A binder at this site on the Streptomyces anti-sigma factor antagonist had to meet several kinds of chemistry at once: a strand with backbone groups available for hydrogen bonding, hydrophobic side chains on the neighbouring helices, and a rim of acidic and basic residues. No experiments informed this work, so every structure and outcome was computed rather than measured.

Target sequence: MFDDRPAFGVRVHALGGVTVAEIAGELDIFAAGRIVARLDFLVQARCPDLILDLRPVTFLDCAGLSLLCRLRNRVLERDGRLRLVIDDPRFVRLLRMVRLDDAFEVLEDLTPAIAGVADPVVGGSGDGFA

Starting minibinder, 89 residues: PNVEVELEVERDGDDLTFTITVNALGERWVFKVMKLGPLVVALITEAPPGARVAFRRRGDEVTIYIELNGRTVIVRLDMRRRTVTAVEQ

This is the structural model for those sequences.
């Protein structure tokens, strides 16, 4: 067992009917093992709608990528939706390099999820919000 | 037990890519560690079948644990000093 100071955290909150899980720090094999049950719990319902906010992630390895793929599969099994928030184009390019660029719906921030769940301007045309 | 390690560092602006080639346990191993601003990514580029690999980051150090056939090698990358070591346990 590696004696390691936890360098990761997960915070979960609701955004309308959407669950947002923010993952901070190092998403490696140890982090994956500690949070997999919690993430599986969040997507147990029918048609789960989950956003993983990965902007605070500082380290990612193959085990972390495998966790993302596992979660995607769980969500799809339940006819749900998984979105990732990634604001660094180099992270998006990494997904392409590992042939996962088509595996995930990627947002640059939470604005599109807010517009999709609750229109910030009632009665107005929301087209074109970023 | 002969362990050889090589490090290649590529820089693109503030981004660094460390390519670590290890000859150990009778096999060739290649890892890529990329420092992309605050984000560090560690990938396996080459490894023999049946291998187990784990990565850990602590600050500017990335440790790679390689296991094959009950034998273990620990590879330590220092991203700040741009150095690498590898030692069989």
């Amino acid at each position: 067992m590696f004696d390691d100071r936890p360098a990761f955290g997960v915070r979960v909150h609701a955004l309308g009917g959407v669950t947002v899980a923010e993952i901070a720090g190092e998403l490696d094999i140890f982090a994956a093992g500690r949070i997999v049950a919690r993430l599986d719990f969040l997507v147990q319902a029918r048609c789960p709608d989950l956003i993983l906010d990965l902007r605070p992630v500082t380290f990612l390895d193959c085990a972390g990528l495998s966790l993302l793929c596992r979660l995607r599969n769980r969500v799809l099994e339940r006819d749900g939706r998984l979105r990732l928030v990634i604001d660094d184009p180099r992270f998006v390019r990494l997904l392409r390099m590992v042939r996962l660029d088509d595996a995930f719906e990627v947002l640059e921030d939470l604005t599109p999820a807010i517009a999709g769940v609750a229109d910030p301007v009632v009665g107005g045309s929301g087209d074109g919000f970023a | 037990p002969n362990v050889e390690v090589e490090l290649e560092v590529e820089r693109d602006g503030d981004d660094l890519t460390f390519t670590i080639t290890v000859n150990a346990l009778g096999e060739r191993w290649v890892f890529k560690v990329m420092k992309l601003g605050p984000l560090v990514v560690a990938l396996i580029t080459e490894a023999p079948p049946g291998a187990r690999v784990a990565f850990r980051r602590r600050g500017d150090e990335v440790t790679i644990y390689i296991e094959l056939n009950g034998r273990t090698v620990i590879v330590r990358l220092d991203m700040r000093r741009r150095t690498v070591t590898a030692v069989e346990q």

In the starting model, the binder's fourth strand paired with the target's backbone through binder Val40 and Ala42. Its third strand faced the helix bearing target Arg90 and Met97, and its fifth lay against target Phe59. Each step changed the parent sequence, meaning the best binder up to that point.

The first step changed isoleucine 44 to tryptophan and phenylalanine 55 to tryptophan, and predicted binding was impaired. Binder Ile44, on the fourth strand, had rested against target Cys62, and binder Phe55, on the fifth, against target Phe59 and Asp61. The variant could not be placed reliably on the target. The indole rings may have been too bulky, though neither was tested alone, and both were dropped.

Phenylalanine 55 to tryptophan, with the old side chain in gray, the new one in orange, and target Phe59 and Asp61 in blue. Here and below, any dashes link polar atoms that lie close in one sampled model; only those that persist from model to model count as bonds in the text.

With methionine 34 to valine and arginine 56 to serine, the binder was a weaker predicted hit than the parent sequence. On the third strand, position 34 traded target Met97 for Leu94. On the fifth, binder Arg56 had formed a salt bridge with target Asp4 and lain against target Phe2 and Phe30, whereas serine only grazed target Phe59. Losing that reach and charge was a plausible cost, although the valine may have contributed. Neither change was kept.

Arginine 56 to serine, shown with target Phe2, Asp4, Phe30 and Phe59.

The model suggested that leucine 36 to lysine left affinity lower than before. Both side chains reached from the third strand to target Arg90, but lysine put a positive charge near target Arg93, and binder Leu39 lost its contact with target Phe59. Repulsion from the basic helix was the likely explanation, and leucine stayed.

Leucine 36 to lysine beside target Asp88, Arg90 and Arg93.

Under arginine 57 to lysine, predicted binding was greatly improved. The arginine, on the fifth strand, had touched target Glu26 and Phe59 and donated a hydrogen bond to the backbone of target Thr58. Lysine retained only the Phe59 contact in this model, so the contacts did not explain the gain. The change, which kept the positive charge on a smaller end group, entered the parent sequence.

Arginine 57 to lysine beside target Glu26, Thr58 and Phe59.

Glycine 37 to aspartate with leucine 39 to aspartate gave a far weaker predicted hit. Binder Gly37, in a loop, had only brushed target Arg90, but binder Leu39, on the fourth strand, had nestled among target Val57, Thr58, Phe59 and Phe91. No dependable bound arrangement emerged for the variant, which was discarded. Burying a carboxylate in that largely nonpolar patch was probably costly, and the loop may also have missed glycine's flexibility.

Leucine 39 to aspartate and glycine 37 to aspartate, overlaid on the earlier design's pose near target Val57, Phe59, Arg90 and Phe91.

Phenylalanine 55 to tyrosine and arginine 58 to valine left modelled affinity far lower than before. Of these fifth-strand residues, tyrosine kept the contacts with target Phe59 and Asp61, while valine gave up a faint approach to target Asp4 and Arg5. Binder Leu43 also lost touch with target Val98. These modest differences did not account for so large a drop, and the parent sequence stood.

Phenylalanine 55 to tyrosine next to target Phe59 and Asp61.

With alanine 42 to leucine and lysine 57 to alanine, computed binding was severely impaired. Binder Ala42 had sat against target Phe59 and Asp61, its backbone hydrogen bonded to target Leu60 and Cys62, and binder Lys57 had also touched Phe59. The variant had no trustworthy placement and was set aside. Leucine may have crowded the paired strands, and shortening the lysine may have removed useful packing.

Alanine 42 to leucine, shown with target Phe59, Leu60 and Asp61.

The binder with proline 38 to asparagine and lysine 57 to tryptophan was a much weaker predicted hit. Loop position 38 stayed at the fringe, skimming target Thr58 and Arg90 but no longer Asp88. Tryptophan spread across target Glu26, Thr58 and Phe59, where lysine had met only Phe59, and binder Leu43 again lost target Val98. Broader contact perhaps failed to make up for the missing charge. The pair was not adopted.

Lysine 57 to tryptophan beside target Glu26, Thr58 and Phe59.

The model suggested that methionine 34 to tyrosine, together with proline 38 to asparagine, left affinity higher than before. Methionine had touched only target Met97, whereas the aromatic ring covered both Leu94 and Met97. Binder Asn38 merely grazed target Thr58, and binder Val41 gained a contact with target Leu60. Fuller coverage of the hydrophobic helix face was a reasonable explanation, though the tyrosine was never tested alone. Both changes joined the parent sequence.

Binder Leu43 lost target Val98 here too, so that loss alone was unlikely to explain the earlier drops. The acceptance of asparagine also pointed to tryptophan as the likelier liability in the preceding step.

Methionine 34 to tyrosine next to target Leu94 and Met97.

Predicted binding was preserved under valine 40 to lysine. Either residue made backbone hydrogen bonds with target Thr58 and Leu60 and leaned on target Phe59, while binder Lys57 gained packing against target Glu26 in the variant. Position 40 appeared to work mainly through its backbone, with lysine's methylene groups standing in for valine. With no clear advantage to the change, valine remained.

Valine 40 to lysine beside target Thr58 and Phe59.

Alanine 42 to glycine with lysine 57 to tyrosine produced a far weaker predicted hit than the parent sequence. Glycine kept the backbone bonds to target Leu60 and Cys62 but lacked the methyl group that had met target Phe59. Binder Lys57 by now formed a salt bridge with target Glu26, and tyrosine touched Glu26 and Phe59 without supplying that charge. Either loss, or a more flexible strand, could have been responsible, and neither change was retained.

+++

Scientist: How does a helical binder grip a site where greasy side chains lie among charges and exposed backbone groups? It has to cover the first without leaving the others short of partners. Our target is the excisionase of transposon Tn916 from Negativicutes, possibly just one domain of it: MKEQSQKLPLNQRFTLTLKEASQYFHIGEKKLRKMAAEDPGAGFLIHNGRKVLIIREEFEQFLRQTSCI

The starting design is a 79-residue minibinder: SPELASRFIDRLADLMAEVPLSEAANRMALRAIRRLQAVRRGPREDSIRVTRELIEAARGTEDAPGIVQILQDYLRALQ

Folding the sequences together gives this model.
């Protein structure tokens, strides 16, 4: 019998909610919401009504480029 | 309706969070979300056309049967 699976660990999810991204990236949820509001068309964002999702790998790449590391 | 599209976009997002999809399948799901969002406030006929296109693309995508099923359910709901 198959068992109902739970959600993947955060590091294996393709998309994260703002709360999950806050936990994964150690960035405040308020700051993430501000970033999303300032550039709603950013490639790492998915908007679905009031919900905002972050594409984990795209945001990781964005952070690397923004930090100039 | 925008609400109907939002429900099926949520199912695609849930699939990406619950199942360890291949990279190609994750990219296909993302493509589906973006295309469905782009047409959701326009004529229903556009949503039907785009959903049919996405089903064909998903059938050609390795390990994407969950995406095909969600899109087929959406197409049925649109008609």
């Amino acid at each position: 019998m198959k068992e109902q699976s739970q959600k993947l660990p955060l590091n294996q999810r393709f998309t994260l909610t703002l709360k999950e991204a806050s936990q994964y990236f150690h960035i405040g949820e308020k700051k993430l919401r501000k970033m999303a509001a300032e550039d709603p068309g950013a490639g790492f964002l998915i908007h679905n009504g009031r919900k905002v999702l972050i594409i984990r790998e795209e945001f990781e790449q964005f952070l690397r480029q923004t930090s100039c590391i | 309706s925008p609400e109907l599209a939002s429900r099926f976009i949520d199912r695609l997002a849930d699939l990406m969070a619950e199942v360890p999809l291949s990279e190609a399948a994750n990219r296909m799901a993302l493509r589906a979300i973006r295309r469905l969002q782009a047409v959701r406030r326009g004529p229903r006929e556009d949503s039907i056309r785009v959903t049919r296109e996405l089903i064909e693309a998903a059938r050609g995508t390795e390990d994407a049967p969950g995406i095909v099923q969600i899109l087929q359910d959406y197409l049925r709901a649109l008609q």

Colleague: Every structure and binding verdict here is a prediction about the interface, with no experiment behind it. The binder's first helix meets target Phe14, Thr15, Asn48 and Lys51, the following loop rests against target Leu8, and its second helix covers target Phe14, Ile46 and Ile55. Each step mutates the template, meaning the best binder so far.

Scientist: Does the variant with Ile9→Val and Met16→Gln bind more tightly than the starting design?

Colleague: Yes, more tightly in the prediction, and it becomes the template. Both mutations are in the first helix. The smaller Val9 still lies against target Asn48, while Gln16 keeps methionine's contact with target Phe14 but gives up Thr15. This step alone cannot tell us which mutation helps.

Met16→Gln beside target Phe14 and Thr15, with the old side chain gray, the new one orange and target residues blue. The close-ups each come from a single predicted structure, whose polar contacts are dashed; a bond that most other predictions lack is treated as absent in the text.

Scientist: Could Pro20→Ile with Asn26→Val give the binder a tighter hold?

+++

[Problem to solve]
Copy each line containing the word "design" from the data.

[Result of the task]
Leucine 39 to aspartate and glycine 37 to aspartate, overlaid on the earlier design's pose near target Val57, Phe59, Arg90 and Phe91.
The starting design is a 79-residue minibinder: SPELASRFIDRLADLMAEVPLSEAANRMALRAIRRLQAVRRGPREDSIRVTRELIEAARGTEDAPGIVQILQDYLRALQ
Scientist: Does the variant with Ile9→Val and Met16→Gln bind more tightly than the starting design?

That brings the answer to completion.